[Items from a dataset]
☆ ☆ ☆

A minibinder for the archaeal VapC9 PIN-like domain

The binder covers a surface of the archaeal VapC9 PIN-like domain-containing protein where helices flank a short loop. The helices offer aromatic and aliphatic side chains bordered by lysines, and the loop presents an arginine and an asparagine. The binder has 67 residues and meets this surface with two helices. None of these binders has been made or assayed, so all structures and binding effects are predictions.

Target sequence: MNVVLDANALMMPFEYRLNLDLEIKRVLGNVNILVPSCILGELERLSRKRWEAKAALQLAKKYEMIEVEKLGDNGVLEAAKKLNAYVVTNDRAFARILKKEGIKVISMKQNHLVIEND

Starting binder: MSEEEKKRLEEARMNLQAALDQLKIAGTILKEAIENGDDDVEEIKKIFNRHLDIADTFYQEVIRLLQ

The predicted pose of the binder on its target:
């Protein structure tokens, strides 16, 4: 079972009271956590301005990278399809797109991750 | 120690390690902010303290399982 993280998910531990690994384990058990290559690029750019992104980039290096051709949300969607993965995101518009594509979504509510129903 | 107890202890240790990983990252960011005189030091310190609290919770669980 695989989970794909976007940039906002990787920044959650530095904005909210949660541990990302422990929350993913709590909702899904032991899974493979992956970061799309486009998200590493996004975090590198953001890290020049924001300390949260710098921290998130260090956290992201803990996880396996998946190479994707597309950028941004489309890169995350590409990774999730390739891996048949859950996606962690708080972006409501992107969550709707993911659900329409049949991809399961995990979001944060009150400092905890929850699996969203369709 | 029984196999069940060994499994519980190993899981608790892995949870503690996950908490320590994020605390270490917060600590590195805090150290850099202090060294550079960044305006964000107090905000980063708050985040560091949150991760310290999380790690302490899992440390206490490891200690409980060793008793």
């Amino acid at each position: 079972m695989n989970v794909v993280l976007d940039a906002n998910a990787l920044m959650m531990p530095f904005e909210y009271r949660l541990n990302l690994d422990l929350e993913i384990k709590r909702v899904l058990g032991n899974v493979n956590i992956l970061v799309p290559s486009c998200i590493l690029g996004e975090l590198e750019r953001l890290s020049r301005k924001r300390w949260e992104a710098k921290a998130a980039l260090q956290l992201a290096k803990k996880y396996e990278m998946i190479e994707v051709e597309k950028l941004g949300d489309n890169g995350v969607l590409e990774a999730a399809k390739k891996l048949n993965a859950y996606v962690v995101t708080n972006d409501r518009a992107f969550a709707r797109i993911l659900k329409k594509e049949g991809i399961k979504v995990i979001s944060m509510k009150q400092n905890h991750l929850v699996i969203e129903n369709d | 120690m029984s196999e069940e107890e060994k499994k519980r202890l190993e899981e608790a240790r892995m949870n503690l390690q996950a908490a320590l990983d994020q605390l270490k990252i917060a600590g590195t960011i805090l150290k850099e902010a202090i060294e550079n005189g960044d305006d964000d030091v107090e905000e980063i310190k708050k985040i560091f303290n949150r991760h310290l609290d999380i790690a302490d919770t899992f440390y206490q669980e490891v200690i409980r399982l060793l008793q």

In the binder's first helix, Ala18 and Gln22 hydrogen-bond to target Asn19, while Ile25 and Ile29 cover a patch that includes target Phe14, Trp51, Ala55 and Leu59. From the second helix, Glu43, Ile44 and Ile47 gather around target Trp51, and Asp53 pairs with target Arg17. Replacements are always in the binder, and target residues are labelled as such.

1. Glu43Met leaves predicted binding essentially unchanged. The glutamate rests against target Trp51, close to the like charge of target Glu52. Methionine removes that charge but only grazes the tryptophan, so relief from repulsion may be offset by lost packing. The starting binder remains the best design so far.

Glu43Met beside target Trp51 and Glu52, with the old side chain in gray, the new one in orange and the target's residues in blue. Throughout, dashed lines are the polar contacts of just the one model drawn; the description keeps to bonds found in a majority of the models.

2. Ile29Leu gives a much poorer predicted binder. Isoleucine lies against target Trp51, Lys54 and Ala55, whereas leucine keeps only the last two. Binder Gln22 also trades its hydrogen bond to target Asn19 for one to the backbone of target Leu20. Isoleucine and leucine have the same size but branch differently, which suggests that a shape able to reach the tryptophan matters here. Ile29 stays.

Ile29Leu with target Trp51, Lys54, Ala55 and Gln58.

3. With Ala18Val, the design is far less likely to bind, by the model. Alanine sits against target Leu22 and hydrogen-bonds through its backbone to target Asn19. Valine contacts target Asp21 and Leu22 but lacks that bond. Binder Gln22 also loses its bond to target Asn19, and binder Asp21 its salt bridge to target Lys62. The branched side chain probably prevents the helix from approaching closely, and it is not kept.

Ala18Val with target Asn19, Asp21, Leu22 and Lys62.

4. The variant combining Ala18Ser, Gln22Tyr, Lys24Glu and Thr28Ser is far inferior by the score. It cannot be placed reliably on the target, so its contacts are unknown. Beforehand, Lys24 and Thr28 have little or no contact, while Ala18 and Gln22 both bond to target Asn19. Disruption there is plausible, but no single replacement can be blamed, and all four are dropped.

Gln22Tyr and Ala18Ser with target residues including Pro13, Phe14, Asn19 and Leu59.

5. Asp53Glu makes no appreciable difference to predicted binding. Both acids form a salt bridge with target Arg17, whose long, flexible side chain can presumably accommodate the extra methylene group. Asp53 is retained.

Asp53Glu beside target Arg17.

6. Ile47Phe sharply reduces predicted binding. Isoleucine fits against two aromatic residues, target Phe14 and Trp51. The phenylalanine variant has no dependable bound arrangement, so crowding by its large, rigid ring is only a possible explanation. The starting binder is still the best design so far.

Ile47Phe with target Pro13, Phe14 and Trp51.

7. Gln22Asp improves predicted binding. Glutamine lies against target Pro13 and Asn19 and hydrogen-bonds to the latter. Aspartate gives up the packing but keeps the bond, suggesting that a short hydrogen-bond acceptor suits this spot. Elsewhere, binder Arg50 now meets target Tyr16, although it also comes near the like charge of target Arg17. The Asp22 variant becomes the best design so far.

☆ ☆ ☆

_TASK DESCRIPTION_
Among the entries above, the lines between the ones containing "In the binder's" and "Glu43Met beside target", inclusive, are to be transcribed exactly. No other line is to be given.

_ANSWER TO THIS EXERCISE_
In the binder's first helix, Ala18 and Gln22 hydrogen-bond to target Asn19, while Ile25 and Ile29 cover a patch that includes target Phe14, Trp51, Ala55 and Leu59. From the second helix, Glu43, Ile44 and Ile47 gather around target Trp51, and Asp53 pairs with target Arg17. Replacements are always in the binder, and target residues are labelled as such.

1. Glu43Met leaves predicted binding essentially unchanged. The glutamate rests against target Trp51, close to the like charge of target Glu52. Methionine removes that charge but only grazes the tryptophan, so relief from repulsion may be offset by lost packing. The starting binder remains the best design so far.

Glu43Met beside target Trp51 and Glu52, with the old side chain in gray, the new one in orange and the target's residues in blue. Throughout, dashed lines are the polar contacts of just the one model drawn; the description keeps to bonds found in a majority of the models.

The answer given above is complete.